Il a repris l’activité de son père et de son grand-père sur la lagune de Scardovari, l’une des branches de l’estuaire du Pô, le plus grand fleuve d’Italie qui se jette dans la mer Adriatique.
« Chaque jour qui passe nous en pêchons de plus en plus, je ne sais pas quoi faire », confesse impuissant à l’AFP le pêcheur en guidant son bateau sur la lagune.
Ses confrères sont confrontés à la même situation: « ils ne peuvent même plus utiliser leurs filets car les crabes viennent dessus et en cassent les fils! ».
– Subventions –
Le gouvernement a débloqué la semaine dernière 2,9 millions d’euros pour faire face à ce que le ministre de l’Agriculture Francesco Lollobrigida a présenté comme une « situation critique ».
Cet argent est destiné à fournir « des incitations économiques » à ceux qui pêchent et se débarrassent des crabes bleus, qui se multiplient de manière « dangereuse », a-t-il expliqué, notant que les eaux italiennes ne comptent pas de prédateur naturel friand de cette espèce.
Coldiretti, la principale organisation représentant le secteur agricole, a dénoncé de son côté une « invasion » causée par le changement climatique. Cette espèce « extermine les palourdes, les moules, les oeufs, d’autres poissons et mollusques, mettant en danger la survie de 3.000 entreprises dans le delta du Pô », s’est-elle inquiétée.
A partir des côtes américaines, les crabes bleus (dont le nom scientifique est « callinectes sapidus ») se sont répandus à travers le monde, vraisemblablement à travers les eaux de ballast des navires.
Depuis plusieurs années, les pêcheurs travaillant de l’Albanie à l’Espagne en passant par la France ont pu constater la présence de cette espèce allogène, qui affecte l’équilibre naturel de la faune autochtone.
Excellents nageurs, ils peuvent peser jusqu’à un kilo et mangent presque tout en utilisant leurs pinces effilées de couleur bleue, particulièrement bien adaptées pour ouvrir les coquilles des palourdes.
– Spaghetti au crabe bleu –
A Eraclea, une autre ville côtière à l’est de Venise, un restaurateur a décidé d’explorer les utilisations culinaires de ce nouvel ingrédient à la chair savoureuse.

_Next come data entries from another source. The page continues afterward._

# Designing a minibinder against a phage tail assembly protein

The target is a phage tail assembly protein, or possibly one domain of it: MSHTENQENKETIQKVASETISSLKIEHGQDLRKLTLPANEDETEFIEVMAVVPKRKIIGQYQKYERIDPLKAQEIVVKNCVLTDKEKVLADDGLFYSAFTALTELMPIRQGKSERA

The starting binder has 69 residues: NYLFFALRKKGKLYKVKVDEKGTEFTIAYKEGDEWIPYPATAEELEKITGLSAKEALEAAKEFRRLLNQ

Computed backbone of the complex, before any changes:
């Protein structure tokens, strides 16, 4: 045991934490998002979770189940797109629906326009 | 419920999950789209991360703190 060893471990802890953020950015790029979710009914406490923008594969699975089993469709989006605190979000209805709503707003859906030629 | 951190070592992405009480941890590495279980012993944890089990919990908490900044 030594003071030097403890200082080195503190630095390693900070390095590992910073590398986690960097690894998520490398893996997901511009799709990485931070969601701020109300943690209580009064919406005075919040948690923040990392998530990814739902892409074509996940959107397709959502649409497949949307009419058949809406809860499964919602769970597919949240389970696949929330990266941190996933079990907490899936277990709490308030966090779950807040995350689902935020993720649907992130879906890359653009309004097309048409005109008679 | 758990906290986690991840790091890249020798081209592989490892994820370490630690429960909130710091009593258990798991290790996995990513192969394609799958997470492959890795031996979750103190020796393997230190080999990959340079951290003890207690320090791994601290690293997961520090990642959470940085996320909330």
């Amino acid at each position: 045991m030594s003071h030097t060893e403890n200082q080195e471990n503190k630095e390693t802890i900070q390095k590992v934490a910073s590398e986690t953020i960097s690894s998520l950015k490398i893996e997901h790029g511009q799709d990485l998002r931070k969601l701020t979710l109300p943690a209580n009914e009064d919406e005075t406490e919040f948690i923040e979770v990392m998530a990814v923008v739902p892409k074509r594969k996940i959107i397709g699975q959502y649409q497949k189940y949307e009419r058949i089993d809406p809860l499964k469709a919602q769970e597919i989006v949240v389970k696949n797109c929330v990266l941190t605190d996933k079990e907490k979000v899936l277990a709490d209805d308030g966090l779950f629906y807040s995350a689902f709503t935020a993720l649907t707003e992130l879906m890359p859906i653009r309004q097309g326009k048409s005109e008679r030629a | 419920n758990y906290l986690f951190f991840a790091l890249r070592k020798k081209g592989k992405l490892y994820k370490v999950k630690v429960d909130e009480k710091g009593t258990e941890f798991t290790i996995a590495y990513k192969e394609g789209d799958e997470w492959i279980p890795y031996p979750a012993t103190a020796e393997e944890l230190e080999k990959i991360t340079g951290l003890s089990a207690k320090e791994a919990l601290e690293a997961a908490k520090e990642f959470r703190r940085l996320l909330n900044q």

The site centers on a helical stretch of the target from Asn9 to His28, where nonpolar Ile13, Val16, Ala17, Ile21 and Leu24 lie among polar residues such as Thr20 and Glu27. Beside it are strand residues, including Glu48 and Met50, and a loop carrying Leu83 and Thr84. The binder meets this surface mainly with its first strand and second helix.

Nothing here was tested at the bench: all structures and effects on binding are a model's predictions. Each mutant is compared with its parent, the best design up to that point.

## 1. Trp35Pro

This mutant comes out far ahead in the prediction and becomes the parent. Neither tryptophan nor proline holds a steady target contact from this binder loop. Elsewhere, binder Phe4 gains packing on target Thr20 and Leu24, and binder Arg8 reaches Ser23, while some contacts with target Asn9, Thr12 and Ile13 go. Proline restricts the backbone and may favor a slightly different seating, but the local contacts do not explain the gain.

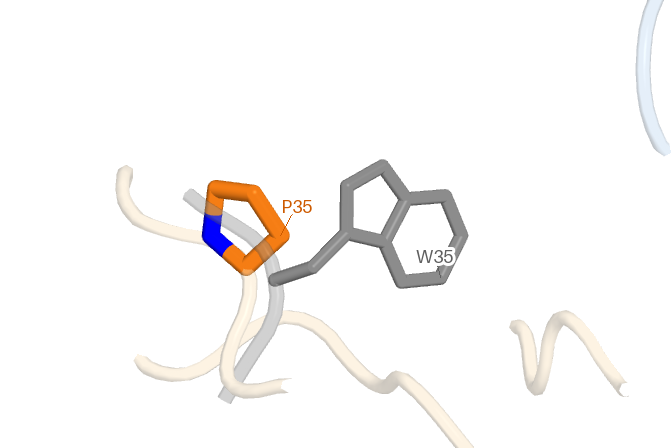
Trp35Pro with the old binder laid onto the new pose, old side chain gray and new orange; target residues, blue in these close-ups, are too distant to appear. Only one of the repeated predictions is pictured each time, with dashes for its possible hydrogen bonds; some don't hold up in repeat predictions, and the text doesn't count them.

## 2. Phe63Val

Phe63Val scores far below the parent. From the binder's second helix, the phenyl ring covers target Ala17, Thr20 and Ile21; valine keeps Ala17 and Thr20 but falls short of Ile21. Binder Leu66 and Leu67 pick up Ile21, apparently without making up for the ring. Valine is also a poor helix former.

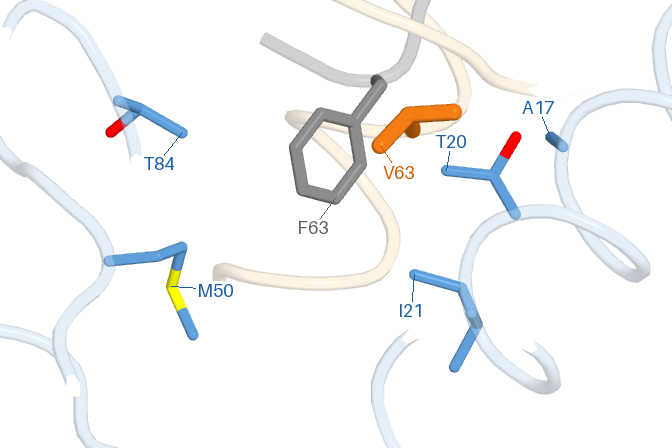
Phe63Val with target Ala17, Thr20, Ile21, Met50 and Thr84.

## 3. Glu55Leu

« On peut préparer de nombreux plats avec le crabe bleu », se réjouit Luca Faraon, alors que ses clients dégustent des spaghetti au crabe bleu cuisiné avec de l’ail, des tomates cerise et du persil.
« Nous cherchons encore comment l’utiliser dans un dessert », plaisante le restaurateur de 58 ans.
Aux Etats-Unis, dans la baie de Chesapeake, près de Washington, le crabe bleu est très prisé.
Lors d’une réunion avec les représentants du secteur la semaine dernière, le ministre de l’Agriculture, même s’il reconnaît la gravité de la situation, a préféré mettre l’accent sur de possibles débouchés aux Etats-Unis et en Chine. « Les crabes bleus sont une grande ressource », a-t-il estimé en soulignant leur haute teneur en vitamine B12.
Cet optimisme n’est pas du tout partagé par Emanuele Rossetti, biologiste au sein du consortium de pêche Polesine, l’une des associations de conchyliculture (élevage de coquillages) les plus importantes en Europe.
Les palourdes, qui ne peuvent pas survivre dans un milieu envahi de crabes bleus, sont le coeur de métier de ses membres, explique-t-il, alors que le nombre de crabes bleus, présents dans la lagune depuis une quinzaine d’années, a augmenté de manière « exponentielle » au cours des derniers mois.
Au rythme où ils « dévorent les palourdes », il se dit « certain que les pêcheurs du consortium se retrouveront sans marchandise à vendre après décembre ».